Name	Type	Company	Catalog Number	Comments
Petri dishes	Tool	Fisher Scientific	08-757-13	100 x 15 mm
Glass bottom culture plates	Tool	MatTek Corp.	P35G-1.5-2.0-C	35 x 15mm, No 1.5, Uncoated, Gamma-irradiated
Wide Bore Glass Pasteur pipets	Tool	Fisher Scientific	63A-53-WT
Glass filament capillaries for trough molds (without filament) and injection needles (with filament)	Tool	World Precision Instruments, Inc.	1B150F-4	4 in. (100 mm), 1.5 / 0.84 OD/ID (mm)
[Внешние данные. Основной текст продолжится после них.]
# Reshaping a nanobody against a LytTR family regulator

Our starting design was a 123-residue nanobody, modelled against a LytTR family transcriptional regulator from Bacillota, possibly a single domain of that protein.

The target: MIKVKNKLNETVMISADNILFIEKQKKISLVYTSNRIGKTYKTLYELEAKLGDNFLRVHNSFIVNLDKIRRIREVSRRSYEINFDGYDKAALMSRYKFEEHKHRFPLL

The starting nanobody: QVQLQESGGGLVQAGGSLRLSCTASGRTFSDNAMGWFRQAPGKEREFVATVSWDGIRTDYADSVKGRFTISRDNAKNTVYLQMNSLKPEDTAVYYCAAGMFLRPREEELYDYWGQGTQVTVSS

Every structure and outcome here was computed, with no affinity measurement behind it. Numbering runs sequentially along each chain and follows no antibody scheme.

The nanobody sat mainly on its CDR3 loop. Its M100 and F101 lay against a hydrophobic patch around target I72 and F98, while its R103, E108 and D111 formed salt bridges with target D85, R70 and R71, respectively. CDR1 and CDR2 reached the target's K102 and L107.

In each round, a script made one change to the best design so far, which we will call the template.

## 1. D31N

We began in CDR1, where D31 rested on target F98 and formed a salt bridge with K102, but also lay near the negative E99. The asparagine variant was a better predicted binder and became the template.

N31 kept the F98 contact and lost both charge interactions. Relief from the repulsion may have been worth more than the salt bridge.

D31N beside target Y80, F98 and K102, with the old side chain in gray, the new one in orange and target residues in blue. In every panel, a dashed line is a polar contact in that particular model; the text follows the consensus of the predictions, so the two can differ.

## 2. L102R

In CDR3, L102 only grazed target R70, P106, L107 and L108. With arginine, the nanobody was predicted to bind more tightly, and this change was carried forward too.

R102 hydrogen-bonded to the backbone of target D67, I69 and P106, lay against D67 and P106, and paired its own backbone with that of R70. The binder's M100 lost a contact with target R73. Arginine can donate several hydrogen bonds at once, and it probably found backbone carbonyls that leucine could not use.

Transplant Capillaries (TransferTip)	Tool	Eppendorf	83000122-8	Type IV, sterile, Int. 15μm; 20 degree bend
Transplant mold	Tool	Adaptive Science Tools	PT-1	150 triangular divots to hold individual embryos
Agarose, Type I	Reagent	Sigma-Aldrich	A6013-250G	1.5% agarose made in EM
(Antibiotic) Embryo Medium	Reagent			See Westerfield, 2007
Phosphate Buffer	Reagent			See Westerfield, 2007
Watchman Forceps	Tool	Fine Science Tools		100+mm tip (dull), 50mm tip
Rhodamine B Dextran	Lineage tracer dye	Molecular Probes, Life Technologies	D1824	MW 10,000 Da, lysine-fixable, red (590nm) fluorescent dye excited with green (570nm) light
Dissecting Microscope	Microscope	Olympus Corporation	SZX7
Fluorescent Stereo Microscope	Microscope	Carl Zeiss, Inc.	Lumar	Fully Automated Joystick Controlled (Sycop)
Transplant Apparatus	Tool	Eppendorf	AirTram
Automated Micromanipulator	Tool	Eppendorf	TransferMan NK2	Joystick Controlled
Micromanipulator	Tool	Applied Scientific Instrumentation	00-42-101-0000	MM33 Right
Microinjector with Back Pressure Unit	Tool	Applied Scientific Instrumentation	MPPI-2 BPU
Flamming/Brown Micropipet Puller	Tool	Sutter Instrument Co.	Model P97	Program: Heat 550; Velocity 200; Time/Delay 200; Pull force 120.